An exact copy of all the data is the expected answer.

━━━━━━━━━━━━━━━━━━━━

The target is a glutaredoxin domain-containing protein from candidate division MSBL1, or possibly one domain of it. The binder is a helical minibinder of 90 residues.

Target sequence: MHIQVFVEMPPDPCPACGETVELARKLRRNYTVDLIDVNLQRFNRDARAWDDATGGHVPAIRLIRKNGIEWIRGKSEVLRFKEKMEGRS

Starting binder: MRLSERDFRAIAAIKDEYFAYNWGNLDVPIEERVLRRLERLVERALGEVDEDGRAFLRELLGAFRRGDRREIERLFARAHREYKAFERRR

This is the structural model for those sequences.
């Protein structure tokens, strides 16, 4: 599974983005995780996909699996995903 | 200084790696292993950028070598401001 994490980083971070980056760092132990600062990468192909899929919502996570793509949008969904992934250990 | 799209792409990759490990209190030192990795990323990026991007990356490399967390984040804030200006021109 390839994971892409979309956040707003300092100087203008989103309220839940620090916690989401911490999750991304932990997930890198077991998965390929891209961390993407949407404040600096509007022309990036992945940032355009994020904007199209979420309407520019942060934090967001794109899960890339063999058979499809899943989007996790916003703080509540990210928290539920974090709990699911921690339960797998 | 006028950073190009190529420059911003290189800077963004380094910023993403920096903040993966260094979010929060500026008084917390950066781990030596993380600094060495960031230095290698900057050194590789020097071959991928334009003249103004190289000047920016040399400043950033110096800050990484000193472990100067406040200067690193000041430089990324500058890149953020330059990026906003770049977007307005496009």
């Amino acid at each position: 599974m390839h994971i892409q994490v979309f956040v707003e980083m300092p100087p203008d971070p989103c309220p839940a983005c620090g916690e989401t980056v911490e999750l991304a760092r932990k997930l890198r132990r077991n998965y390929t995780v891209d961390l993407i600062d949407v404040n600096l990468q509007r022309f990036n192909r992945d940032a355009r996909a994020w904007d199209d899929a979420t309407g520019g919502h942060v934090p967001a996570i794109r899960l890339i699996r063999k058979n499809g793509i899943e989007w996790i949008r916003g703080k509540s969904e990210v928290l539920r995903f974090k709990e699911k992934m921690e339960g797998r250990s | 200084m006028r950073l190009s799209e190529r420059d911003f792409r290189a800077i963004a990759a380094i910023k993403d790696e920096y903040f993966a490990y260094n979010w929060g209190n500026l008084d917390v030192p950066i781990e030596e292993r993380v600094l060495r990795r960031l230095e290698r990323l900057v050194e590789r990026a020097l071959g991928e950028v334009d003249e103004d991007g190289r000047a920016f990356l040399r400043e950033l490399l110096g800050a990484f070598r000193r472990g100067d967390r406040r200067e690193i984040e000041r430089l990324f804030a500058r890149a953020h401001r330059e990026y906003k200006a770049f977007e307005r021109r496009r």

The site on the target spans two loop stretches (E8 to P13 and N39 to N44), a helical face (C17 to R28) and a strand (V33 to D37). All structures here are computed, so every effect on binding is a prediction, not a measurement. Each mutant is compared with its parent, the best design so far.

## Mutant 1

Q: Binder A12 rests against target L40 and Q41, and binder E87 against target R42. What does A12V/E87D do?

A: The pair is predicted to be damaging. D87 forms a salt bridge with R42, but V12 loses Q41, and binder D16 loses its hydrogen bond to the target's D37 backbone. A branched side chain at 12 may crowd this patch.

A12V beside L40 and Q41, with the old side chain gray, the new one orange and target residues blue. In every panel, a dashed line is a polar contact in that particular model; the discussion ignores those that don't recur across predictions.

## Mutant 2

━━━━━━━━━━━━━━━━━━━━

## FINAL ANSWER
The target is a glutaredoxin domain-containing protein from candidate division MSBL1, or possibly one domain of it. The binder is a helical minibinder of 90 residues.

Target sequence: MHIQVFVEMPPDPCPACGETVELARKLRRNYTVDLIDVNLQRFNRDARAWDDATGGHVPAIRLIRKNGIEWIRGKSEVLRFKEKMEGRS

Starting binder: MRLSERDFRAIAAIKDEYFAYNWGNLDVPIEERVLRRLERLVERALGEVDEDGRAFLRELLGAFRRGDRREIERLFARAHREYKAFERRR

This is the structural model for those sequences.
């Protein structure tokens, strides 16, 4: 599974983005995780996909699996995903 | 200084790696292993950028070598401001 994490980083971070980056760092132990600062990468192909899929919502996570793509949008969904992934250990 | 799209792409990759490990209190030192990795990323990026991007990356490399967390984040804030200006021109 390839994971892409979309956040707003300092100087203008989103309220839940620090916690989401911490999750991304932990997930890198077991998965390929891209961390993407949407404040600096509007022309990036992945940032355009994020904007199209979420309407520019942060934090967001794109899960890339063999058979499809899943989007996790916003703080509540990210928290539920974090709990699911921690339960797998 | 006028950073190009190529420059911003290189800077963004380094910023993403920096903040993966260094979010929060500026008084917390950066781990030596993380600094060495960031230095290698900057050194590789020097071959991928334009003249103004190289000047920016040399400043950033110096800050990484000193472990100067406040200067690193000041430089990324500058890149953020330059990026906003770049977007307005496009």
């Amino acid at each position: 599974m390839h994971i892409q994490v979309f956040v707003e980083m300092p100087p203008d971070p989103c309220p839940a983005c620090g916690e989401t980056v911490e999750l991304a760092r932990k997930l890198r132990r077991n998965y390929t995780v891209d961390l993407i600062d949407v404040n600096l990468q509007r022309f990036n192909r992945d940032a355009r996909a994020w904007d199209d899929a979420t309407g520019g919502h942060v934090p967001a996570i794109r899960l890339i699996r063999k058979n499809g793509i899943e989007w996790i949008r916003g703080k509540s969904e990210v928290l539920r995903f974090k709990e699911k992934m921690e339960g797998r250990s | 200084m006028r950073l190009s799209e190529r420059d911003f792409r290189a800077i963004a990759a380094i910023k993403d790696e920096y903040f993966a490990y260094n979010w929060g209190n500026l008084d917390v030192p950066i781990e030596e292993r993380v600094l060495r990795r960031l230095e290698r990323l900057v050194e590789r990026a020097l071959g991928e950028v334009d003249e103004d991007g190289r000047a920016f990356l040399r400043e950033l490399l110096g800050a990484f070598r000193r472990g100067d967390r406040r200067e690193i984040e000041r430089l990324f804030a500058r890149a953020h401001r330059e990026y906003k200006a770049f977007e307005r021109r496009r």

The site on the target spans two loop stretches (E8 to P13 and N39 to N44), a helical face (C17 to R28) and a strand (V33 to D37). All structures here are computed, so every effect on binding is a prediction, not a measurement. Each mutant is compared with its parent, the best design so far.

## Mutant 1

Q: Binder A12 rests against target L40 and Q41, and binder E87 against target R42. What does A12V/E87D do?

A: The pair is predicted to be damaging. D87 forms a salt bridge with R42, but V12 loses Q41, and binder D16 loses its hydrogen bond to the target's D37 backbone. A branched side chain at 12 may crowd this patch.

A12V beside L40 and Q41, with the old side chain gray, the new one orange and target residues blue. In every panel, a dashed line is a polar contact in that particular model; the discussion ignores those that don't recur across predictions.

## Mutant 2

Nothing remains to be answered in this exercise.